Segment Start: DATASET EXCERPTS
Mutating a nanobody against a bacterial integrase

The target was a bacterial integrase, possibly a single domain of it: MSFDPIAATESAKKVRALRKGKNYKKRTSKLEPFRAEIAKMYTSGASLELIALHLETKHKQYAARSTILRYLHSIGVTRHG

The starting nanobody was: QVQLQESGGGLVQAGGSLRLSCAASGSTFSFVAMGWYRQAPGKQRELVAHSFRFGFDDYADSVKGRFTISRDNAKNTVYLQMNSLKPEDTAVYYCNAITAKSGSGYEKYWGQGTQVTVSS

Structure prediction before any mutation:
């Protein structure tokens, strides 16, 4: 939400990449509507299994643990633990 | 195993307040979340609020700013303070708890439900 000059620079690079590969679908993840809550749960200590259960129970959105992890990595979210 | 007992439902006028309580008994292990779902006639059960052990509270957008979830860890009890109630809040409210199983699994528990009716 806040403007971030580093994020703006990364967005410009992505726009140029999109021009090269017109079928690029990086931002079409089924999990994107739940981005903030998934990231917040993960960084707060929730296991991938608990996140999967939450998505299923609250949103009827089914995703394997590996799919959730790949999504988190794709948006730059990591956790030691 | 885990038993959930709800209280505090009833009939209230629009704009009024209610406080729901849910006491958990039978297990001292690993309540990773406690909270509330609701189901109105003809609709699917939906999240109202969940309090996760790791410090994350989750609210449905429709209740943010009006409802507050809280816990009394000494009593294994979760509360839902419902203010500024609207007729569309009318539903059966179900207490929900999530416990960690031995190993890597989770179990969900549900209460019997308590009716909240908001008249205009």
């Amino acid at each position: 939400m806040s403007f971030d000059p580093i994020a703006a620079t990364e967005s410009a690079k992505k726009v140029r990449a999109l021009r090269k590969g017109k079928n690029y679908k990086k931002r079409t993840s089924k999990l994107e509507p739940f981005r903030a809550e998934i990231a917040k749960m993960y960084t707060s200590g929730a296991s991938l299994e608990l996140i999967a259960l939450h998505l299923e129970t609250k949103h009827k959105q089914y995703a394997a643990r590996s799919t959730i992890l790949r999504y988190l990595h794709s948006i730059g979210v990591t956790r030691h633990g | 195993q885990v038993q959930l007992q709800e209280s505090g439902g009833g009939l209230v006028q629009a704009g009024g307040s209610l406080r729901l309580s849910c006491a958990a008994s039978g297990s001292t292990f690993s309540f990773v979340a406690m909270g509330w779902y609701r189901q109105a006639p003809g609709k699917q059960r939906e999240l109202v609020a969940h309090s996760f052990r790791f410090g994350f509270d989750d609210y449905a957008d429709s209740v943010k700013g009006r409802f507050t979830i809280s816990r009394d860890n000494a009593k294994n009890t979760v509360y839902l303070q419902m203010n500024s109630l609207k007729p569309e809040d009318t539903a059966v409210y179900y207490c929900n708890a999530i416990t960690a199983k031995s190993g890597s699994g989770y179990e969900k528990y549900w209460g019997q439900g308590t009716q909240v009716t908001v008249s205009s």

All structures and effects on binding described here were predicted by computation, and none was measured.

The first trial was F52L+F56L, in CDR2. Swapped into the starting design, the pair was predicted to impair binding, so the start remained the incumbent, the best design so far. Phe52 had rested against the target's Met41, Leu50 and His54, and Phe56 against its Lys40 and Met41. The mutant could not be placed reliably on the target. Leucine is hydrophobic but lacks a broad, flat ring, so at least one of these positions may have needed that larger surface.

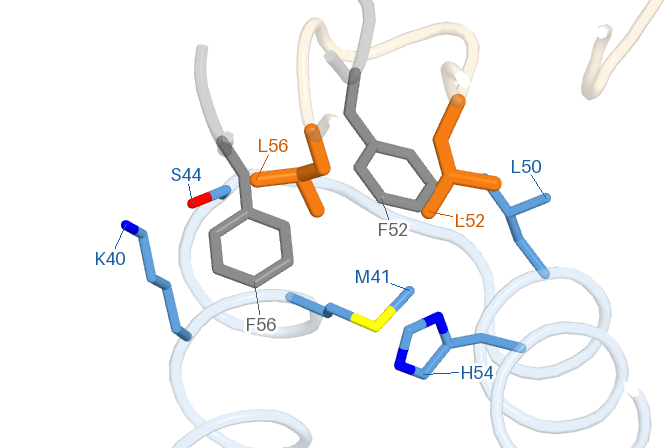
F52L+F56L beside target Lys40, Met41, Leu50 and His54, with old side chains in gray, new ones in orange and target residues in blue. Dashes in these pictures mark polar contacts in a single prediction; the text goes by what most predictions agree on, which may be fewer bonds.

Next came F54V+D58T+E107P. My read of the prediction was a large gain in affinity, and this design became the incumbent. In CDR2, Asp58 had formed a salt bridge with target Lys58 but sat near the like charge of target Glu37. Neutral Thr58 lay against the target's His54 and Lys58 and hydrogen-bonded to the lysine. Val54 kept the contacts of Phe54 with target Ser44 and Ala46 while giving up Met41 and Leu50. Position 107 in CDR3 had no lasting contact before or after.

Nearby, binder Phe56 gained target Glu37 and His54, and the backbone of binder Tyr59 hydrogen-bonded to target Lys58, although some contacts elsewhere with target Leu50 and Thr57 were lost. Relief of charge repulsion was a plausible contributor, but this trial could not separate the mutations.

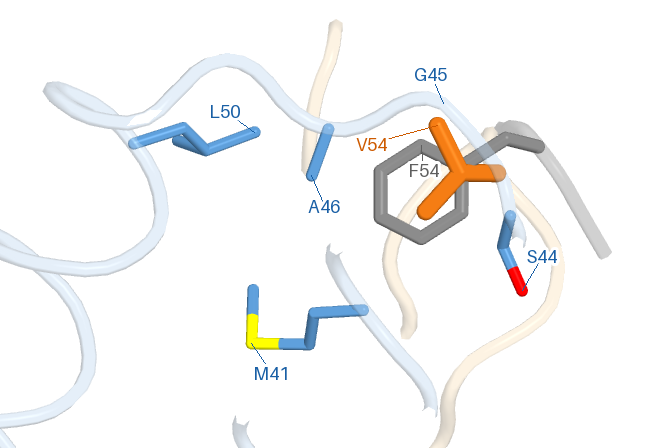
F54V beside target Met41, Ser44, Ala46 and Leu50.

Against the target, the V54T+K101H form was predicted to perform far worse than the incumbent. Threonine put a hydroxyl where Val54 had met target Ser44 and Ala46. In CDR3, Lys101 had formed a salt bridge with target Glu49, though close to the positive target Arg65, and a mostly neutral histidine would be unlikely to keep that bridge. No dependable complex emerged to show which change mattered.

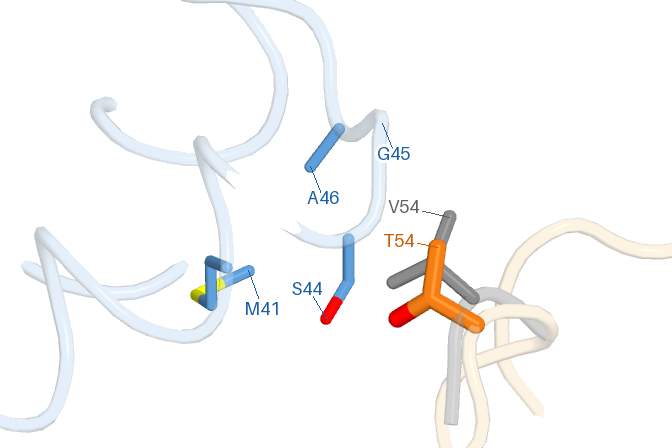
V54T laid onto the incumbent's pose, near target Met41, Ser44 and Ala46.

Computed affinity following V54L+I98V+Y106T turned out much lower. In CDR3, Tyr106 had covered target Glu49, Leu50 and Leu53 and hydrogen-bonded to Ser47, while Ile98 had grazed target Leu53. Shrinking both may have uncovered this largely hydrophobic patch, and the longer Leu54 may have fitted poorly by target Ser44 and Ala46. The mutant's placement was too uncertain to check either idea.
Segment End: DATASET EXCERPTS
**TASK DETAILS:**
Could you set down exactly the lines from the one containing "V54T laid onto" through the last line of the records above, both included?

**TASK RESPONSE:**
V54T laid onto the incumbent's pose, near target Met41, Ser44 and Ala46.

Computed affinity following V54L+I98V+Y106T turned out much lower. In CDR3, Tyr106 had covered target Glu49, Leu50 and Leu53 and hydrogen-bonded to Ser47, while Ile98 had grazed target Leu53. Shrinking both may have uncovered this largely hydrophobic patch, and the longer Leu54 may have fitted poorly by target Ser44 and Ala46. The mutant's placement was too uncertain to check either idea.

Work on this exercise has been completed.